Background:  Multiple studies have reported prenatal stress as a potential risk factor for the development of autism spectrum disorder (ASD). In rodents, a significant reduction in sociability is seen in prenatally stressed offspring of serotonin transporter knockout heterozygous (5-HTT +/-) dams.  Additionally, offspring with prenatal maternal diets rich in omega-6 polyunsaturated fatty acids (PUFAs) show decreased social interactions.  Finally, diets rich in omega-3 PUFAs are thought to be neuroprotective and may reduce these effects.  Therefore, it would be important to determine how prenatal stress, genetic susceptibility to stress, and dietary omega-6 and omega-3 PUFAs interact to affect offspring behavior including communication.

Objectives:  In our study, we wished to examine the interaction between the effects of prenatal diet, prenatal stress, and maternal genotype on communicative behavior in newborn offspring in mice.  

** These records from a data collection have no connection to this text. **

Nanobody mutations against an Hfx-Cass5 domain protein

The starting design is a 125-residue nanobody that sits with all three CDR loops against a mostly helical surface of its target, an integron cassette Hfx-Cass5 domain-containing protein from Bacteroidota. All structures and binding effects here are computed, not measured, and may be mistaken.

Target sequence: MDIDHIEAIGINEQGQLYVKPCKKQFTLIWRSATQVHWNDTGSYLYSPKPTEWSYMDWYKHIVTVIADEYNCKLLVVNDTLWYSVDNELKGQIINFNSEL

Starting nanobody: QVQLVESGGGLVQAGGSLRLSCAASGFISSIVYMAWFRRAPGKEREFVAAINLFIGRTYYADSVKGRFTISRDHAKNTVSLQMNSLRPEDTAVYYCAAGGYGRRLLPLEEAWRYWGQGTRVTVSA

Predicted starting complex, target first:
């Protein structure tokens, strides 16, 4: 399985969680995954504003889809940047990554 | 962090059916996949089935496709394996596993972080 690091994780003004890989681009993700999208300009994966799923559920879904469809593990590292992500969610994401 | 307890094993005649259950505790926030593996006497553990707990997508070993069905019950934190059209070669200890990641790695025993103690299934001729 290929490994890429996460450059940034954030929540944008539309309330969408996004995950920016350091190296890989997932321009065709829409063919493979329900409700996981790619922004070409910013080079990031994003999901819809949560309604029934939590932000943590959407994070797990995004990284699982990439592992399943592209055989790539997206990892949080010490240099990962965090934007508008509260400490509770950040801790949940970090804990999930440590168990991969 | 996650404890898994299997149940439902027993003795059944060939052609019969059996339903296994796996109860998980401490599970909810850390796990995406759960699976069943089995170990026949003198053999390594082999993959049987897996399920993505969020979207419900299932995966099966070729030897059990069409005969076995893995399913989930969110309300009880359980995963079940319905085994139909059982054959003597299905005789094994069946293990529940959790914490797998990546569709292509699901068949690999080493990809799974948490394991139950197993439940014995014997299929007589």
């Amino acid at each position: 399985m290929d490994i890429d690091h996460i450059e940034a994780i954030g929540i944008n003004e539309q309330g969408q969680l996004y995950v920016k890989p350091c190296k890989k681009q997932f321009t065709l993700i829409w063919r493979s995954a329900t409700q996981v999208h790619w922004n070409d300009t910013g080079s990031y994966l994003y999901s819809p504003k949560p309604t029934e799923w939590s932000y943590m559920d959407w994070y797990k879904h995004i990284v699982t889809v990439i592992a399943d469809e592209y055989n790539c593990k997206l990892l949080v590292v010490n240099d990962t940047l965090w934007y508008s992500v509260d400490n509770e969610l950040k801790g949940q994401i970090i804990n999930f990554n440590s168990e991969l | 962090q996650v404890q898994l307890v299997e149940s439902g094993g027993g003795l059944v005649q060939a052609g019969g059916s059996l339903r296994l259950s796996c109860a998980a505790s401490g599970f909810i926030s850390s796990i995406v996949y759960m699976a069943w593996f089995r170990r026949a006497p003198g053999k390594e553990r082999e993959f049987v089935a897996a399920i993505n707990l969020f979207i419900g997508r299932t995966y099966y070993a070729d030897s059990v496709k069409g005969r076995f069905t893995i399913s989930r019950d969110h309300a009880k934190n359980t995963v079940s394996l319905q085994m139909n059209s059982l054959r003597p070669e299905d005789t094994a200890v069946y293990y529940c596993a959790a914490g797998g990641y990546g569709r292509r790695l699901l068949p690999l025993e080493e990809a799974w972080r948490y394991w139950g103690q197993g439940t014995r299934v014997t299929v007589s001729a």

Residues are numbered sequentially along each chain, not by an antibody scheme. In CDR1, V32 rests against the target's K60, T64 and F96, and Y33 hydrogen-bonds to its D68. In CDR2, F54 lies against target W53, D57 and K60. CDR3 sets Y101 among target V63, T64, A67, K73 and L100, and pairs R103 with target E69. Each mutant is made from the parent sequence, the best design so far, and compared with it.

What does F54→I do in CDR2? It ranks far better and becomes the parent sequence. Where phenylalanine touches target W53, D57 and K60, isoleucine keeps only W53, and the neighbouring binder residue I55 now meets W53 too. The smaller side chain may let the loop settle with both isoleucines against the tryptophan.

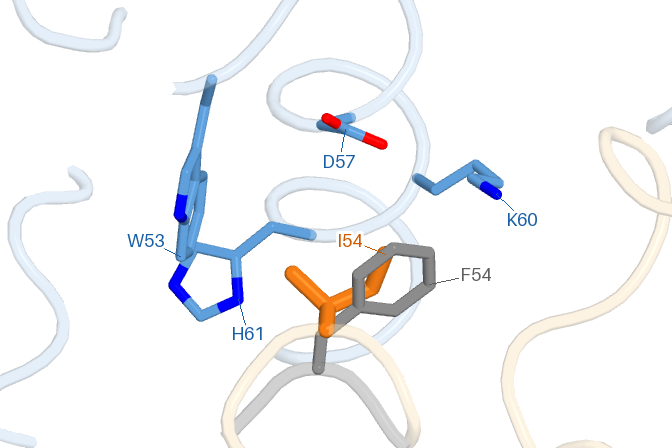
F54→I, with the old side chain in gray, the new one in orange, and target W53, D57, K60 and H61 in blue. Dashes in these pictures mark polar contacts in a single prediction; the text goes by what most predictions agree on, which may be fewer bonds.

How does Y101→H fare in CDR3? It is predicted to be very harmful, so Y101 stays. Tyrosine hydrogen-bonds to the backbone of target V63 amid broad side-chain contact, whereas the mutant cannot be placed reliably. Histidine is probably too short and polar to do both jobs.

Methods:  Pregnant C57BL/6J and 5-HTT +/- dams were placed into a chronic variable stress group or a control group.  Mice placed in the chronic variable stress group were given one stressor per day beginning on gestational day 6 until the birth of the offspring.   Additionally, they received one of four diets beginning 2 weeks before breeding and lasting until offspring were weaned: AIN-93G (control), AIN-93G with added safflower oil (high omega-6 PUFA diet), AIN-93G with added flaxseed oil (added omega-3 PUFAs), and AIN-93G with added pure DHA (pure DHA added omega-3 PUFAs).  We subsequently recorded the ultrasonic vocalizations (USVs) of the offspring on postnatal day 8 as a measure of social communication.

Results:  Our results support our previous findings, in that we observed decreased frequencies and amount of calls of prenatally stressed 5-HTT +/- offspring.  Additionally, we observed effects from the omega-6 diet on the USVs in the offspring, as was observed previously with social behavior.  Finally, addition of omega-3 interacted with these effects.

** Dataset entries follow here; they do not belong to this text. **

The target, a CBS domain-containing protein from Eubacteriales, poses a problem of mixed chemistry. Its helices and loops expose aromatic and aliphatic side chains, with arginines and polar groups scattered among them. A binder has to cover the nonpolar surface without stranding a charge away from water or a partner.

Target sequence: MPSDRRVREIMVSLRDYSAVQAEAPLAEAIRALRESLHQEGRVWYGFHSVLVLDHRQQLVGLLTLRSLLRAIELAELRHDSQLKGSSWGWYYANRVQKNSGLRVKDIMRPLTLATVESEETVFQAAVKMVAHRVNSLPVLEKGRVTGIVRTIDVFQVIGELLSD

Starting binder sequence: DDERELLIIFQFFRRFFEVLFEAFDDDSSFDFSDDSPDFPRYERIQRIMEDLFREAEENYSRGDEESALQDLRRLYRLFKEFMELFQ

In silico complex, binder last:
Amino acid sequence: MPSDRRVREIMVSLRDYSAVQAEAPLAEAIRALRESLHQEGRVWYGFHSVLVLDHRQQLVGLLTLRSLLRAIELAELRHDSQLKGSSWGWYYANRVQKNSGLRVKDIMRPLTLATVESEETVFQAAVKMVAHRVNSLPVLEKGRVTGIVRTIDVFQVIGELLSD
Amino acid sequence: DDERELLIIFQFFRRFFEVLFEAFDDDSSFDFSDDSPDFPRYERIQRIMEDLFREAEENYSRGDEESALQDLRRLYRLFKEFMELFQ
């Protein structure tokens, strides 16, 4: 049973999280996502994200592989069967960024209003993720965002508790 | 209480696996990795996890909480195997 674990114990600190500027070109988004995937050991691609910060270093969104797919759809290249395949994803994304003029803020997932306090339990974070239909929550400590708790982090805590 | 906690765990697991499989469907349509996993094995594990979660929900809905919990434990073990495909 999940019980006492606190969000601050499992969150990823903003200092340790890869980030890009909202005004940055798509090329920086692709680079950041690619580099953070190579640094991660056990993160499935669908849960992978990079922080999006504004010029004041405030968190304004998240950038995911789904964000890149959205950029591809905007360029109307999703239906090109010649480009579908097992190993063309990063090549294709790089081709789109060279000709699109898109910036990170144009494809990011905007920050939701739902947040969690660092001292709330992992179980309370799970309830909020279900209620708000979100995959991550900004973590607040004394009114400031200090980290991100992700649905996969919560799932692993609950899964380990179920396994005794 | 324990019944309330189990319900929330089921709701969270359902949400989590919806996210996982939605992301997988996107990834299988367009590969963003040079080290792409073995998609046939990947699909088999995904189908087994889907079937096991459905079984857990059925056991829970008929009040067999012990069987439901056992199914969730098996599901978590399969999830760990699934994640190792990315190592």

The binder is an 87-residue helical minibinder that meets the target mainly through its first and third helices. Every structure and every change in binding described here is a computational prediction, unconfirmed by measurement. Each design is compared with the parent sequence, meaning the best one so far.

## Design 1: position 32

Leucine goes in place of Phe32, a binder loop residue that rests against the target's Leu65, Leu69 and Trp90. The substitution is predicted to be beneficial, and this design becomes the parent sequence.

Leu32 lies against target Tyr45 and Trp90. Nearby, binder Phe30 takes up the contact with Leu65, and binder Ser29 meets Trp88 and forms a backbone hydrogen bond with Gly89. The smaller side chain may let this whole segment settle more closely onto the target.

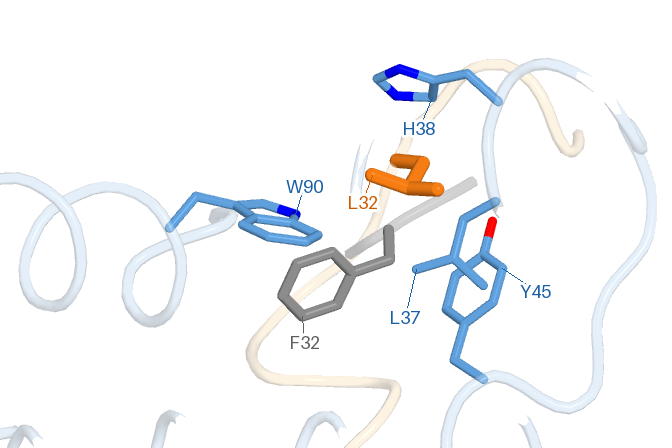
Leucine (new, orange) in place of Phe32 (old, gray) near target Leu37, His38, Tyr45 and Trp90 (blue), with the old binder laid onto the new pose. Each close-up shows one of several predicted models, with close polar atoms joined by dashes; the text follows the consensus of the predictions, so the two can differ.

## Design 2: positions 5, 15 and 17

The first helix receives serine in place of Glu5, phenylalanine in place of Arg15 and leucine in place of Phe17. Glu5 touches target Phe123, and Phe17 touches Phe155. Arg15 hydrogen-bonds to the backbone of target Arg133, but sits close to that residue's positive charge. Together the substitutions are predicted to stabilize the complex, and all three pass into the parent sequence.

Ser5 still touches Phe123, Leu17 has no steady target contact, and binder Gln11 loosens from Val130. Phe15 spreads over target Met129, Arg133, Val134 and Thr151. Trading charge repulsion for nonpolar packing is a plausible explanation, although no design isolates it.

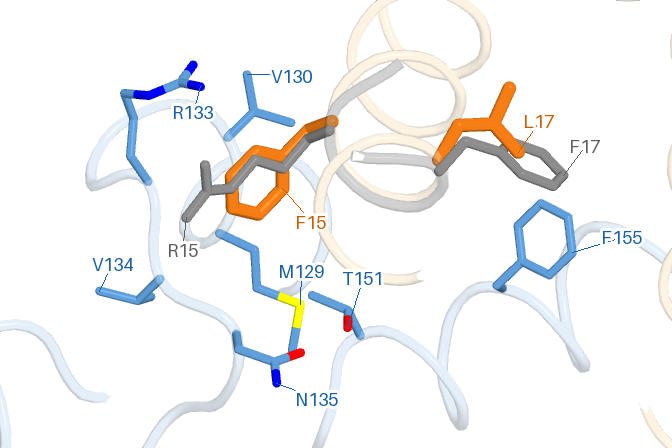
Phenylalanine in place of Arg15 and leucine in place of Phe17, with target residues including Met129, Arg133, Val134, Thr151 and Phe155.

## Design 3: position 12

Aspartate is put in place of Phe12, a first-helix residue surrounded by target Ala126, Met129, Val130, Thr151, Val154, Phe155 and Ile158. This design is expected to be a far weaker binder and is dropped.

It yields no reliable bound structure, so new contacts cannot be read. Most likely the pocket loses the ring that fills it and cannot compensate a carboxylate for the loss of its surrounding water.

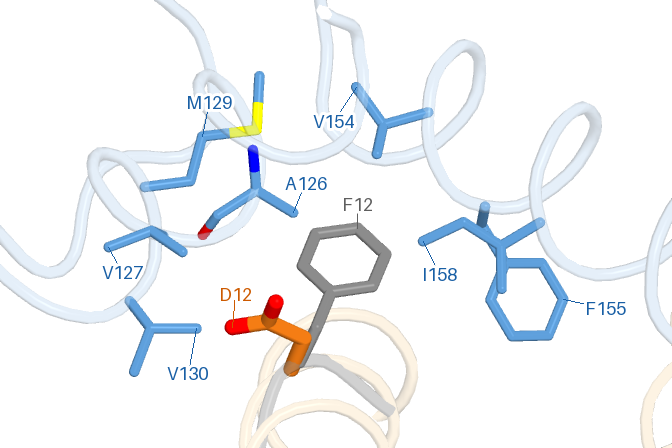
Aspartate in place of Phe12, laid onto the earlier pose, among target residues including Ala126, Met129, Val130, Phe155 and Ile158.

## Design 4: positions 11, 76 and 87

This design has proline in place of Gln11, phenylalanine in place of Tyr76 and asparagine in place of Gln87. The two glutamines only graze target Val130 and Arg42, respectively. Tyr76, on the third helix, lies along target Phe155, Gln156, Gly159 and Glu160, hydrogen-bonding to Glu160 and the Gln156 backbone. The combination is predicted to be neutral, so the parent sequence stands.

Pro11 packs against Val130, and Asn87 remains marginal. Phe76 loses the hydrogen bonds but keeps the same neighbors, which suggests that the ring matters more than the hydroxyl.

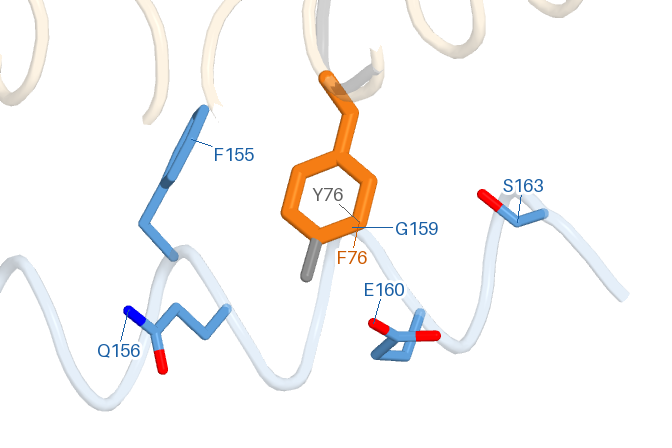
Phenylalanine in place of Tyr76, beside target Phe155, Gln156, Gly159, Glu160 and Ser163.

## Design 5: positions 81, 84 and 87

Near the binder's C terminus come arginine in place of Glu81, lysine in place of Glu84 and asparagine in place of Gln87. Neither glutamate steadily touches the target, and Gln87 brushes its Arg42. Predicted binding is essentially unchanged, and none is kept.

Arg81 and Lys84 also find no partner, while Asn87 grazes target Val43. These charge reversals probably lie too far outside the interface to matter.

Conclusions:  This study provides evidence for the roles of maternal genotype, prenatal stress and prenatal diet in offspring sociability in a potential animal model of ASD.  Exploration of the relationship between maternal genotype, prenatal stress, prenatal diet and ASD in humans will be necessary to determine the role of this finding in clinical ASD, and further investigation into the mechanism of action of this effect is warranted.